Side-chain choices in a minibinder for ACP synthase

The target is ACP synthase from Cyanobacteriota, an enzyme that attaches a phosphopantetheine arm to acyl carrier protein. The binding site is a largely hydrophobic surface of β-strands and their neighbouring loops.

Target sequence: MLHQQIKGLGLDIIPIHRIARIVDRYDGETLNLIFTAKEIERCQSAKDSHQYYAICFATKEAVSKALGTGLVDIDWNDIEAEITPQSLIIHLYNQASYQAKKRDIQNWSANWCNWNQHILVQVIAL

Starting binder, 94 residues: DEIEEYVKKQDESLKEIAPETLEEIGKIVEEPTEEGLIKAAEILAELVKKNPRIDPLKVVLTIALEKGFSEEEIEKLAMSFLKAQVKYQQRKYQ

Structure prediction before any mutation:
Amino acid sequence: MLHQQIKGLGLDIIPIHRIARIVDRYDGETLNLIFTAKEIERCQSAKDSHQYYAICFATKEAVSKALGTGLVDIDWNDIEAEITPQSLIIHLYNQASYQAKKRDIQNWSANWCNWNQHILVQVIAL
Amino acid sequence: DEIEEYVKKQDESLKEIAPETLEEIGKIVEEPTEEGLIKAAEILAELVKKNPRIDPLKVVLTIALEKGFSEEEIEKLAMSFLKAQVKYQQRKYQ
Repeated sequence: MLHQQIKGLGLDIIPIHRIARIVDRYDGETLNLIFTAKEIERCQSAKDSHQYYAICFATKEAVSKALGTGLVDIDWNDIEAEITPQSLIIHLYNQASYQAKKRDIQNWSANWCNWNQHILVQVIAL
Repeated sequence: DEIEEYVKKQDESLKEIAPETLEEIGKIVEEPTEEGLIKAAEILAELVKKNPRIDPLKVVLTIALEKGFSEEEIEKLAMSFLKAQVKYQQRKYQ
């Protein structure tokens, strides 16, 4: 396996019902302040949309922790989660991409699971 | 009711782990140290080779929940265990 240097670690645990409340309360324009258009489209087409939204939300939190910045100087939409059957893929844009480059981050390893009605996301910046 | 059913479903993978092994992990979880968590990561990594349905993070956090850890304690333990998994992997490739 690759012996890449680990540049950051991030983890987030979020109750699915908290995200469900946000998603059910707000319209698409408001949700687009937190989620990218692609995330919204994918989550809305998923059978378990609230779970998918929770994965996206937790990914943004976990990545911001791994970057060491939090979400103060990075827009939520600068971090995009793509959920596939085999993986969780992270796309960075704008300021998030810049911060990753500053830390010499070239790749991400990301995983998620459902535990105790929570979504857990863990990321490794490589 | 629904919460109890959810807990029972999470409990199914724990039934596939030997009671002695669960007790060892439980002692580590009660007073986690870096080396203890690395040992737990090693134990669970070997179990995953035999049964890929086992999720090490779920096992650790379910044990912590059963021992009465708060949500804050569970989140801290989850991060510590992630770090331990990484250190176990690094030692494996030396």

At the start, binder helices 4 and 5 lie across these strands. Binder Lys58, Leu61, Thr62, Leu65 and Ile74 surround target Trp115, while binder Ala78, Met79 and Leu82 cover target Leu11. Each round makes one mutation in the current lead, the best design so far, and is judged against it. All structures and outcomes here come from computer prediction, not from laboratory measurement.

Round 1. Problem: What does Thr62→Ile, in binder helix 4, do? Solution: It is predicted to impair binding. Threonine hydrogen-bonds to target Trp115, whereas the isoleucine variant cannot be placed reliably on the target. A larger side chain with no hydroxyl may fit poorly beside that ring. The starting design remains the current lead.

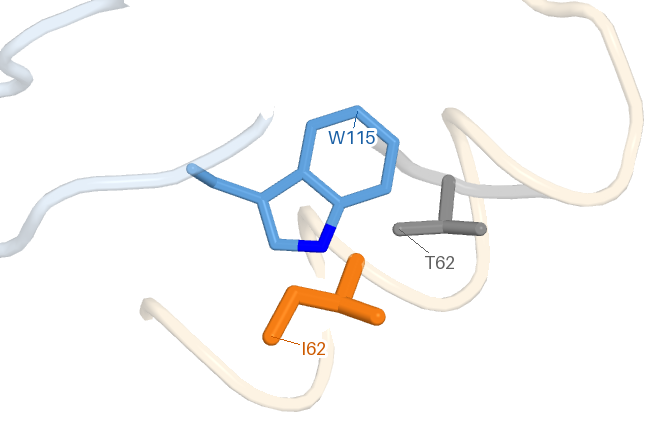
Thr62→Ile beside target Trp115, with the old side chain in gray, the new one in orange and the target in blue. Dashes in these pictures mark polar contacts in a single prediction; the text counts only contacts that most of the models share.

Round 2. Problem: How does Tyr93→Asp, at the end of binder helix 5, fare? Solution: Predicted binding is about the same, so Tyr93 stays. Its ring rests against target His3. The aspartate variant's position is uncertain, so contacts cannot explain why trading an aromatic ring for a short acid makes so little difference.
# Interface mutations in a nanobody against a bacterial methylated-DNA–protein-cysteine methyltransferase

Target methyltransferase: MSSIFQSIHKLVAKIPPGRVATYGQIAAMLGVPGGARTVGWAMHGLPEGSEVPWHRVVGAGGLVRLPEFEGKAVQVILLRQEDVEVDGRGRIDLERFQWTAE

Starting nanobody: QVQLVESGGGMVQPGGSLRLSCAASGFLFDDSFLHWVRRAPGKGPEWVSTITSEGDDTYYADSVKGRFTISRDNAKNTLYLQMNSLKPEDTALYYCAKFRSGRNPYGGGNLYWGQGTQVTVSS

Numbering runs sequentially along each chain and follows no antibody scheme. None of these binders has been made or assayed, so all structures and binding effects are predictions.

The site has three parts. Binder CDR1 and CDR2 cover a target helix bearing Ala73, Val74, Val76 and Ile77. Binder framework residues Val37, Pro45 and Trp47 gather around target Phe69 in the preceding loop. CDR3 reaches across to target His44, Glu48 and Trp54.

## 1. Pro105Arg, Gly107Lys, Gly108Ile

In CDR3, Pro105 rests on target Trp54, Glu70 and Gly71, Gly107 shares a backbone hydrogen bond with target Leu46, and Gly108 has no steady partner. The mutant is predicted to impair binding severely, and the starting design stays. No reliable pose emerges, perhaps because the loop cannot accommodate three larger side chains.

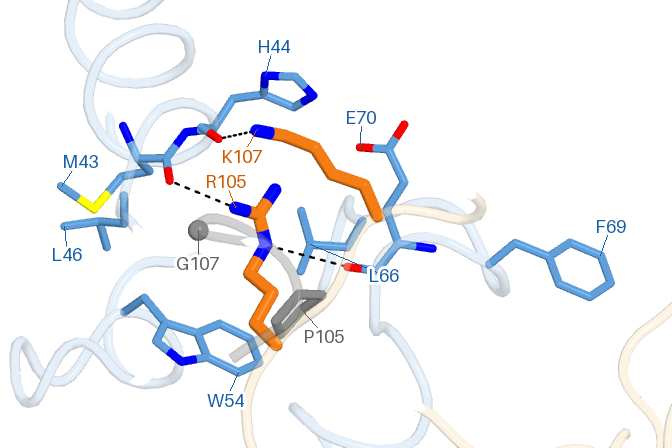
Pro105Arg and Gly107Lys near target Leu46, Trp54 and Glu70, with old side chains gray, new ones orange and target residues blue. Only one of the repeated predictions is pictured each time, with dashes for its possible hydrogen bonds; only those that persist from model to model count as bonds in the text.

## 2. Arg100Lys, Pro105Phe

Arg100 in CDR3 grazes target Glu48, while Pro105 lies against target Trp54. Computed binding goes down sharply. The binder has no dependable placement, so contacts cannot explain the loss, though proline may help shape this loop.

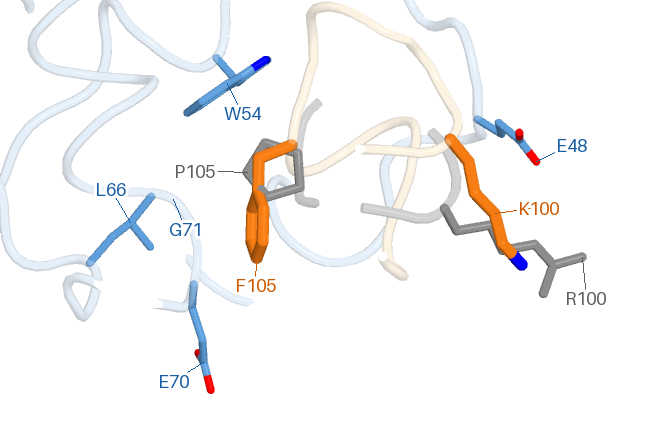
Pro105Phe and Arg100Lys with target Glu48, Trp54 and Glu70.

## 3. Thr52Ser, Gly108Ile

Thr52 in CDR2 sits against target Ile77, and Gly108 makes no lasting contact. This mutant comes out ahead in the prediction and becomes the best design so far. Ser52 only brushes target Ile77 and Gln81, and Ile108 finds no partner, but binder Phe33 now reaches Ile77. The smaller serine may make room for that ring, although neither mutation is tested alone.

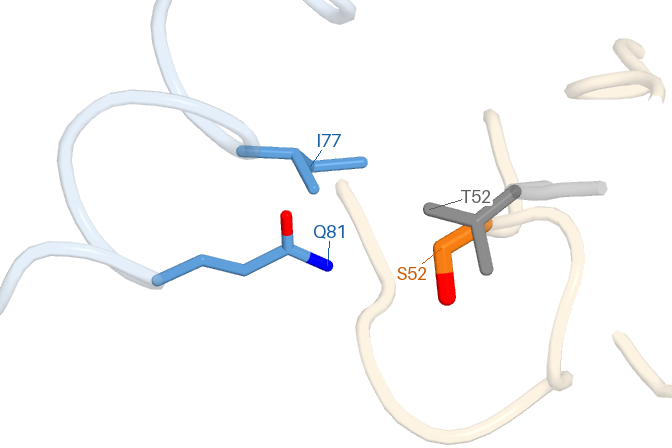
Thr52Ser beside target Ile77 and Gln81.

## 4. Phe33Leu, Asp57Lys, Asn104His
____________
:: AIM OF THE EXERCISE ::
Only one stretch of the data above is needed. Restate it word for word, from the line containing "Pro105Phe and Arg100Lys" through the line containing "## 3. Thr52Ser, Gly108Ile", both ends included.

:: EXPECTED OUTPUT ::
Pro105Phe and Arg100Lys with target Glu48, Trp54 and Glu70.

## 3. Thr52Ser, Gly108Ile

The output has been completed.